▸ **THE PROBLEM**
Which of the lines below include the word "with"? Pull each one out.

INFORMATION SHOWN START

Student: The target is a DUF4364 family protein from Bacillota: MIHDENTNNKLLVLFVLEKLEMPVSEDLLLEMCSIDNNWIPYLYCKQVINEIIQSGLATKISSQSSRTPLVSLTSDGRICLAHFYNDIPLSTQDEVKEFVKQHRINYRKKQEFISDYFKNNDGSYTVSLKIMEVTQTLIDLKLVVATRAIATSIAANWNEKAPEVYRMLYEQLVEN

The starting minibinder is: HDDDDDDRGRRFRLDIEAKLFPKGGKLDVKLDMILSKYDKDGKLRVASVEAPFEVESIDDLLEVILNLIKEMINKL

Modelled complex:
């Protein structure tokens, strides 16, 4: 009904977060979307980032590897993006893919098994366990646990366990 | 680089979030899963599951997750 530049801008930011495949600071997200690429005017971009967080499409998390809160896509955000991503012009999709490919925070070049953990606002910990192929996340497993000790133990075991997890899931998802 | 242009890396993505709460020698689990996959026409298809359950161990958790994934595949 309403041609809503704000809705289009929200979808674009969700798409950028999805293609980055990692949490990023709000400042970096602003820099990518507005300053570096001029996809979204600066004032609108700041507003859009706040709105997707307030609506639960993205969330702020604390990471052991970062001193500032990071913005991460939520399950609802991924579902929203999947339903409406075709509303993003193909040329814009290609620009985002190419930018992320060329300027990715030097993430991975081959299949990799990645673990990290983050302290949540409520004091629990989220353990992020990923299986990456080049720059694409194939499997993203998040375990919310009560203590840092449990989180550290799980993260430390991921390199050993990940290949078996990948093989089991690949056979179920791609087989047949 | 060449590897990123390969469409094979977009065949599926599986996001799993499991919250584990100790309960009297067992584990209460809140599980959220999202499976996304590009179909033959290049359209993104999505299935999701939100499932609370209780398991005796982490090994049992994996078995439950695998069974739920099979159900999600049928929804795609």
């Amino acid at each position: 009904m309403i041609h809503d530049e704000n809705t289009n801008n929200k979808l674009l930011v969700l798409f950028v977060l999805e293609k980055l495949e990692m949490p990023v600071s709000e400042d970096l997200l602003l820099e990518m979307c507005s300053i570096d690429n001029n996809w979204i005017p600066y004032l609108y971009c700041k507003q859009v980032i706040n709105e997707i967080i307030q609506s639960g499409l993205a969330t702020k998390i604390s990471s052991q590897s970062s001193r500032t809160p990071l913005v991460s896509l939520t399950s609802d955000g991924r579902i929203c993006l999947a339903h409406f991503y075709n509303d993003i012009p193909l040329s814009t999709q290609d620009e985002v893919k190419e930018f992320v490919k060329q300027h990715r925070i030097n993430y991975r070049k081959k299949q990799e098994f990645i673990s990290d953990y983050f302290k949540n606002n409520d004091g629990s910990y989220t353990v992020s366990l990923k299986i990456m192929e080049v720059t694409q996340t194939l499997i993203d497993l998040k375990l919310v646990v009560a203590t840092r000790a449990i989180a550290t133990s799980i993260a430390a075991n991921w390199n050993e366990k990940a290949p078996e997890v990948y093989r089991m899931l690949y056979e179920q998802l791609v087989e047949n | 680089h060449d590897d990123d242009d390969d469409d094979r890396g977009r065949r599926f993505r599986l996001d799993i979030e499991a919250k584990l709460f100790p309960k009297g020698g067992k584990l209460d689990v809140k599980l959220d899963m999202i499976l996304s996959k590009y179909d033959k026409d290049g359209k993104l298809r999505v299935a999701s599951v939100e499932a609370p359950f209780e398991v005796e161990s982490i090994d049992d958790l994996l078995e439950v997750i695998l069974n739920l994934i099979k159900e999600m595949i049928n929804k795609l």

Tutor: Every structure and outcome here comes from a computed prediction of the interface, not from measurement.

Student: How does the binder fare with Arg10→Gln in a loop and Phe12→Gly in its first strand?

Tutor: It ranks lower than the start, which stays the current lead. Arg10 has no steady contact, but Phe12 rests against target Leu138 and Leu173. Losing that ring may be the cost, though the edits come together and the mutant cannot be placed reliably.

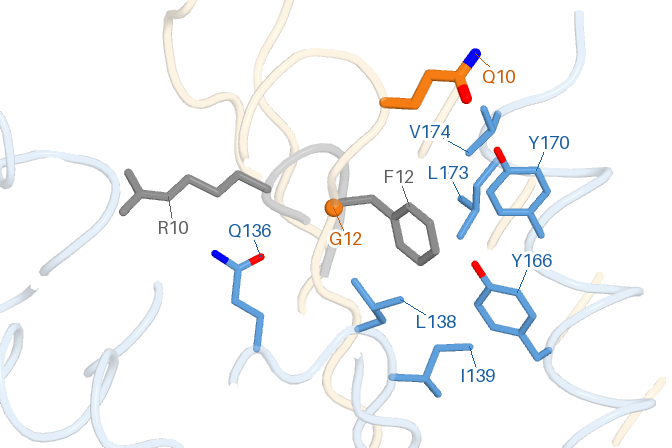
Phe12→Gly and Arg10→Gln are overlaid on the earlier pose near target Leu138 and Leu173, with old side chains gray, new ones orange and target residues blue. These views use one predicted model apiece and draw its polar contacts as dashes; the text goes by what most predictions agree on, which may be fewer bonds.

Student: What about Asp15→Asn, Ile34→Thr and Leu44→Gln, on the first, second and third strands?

INFORMATION SHOWN END

▸ **COMPLETED TASK**
Student: How does the binder fare with Arg10→Gln in a loop and Phe12→Gly in its first strand?
Phe12→Gly and Arg10→Gln are overlaid on the earlier pose near target Leu138 and Leu173, with old side chains gray, new ones orange and target residues blue. These views use one predicted model apiece and draw its polar contacts as dashes; the text goes by what most predictions agree on, which may be fewer bonds.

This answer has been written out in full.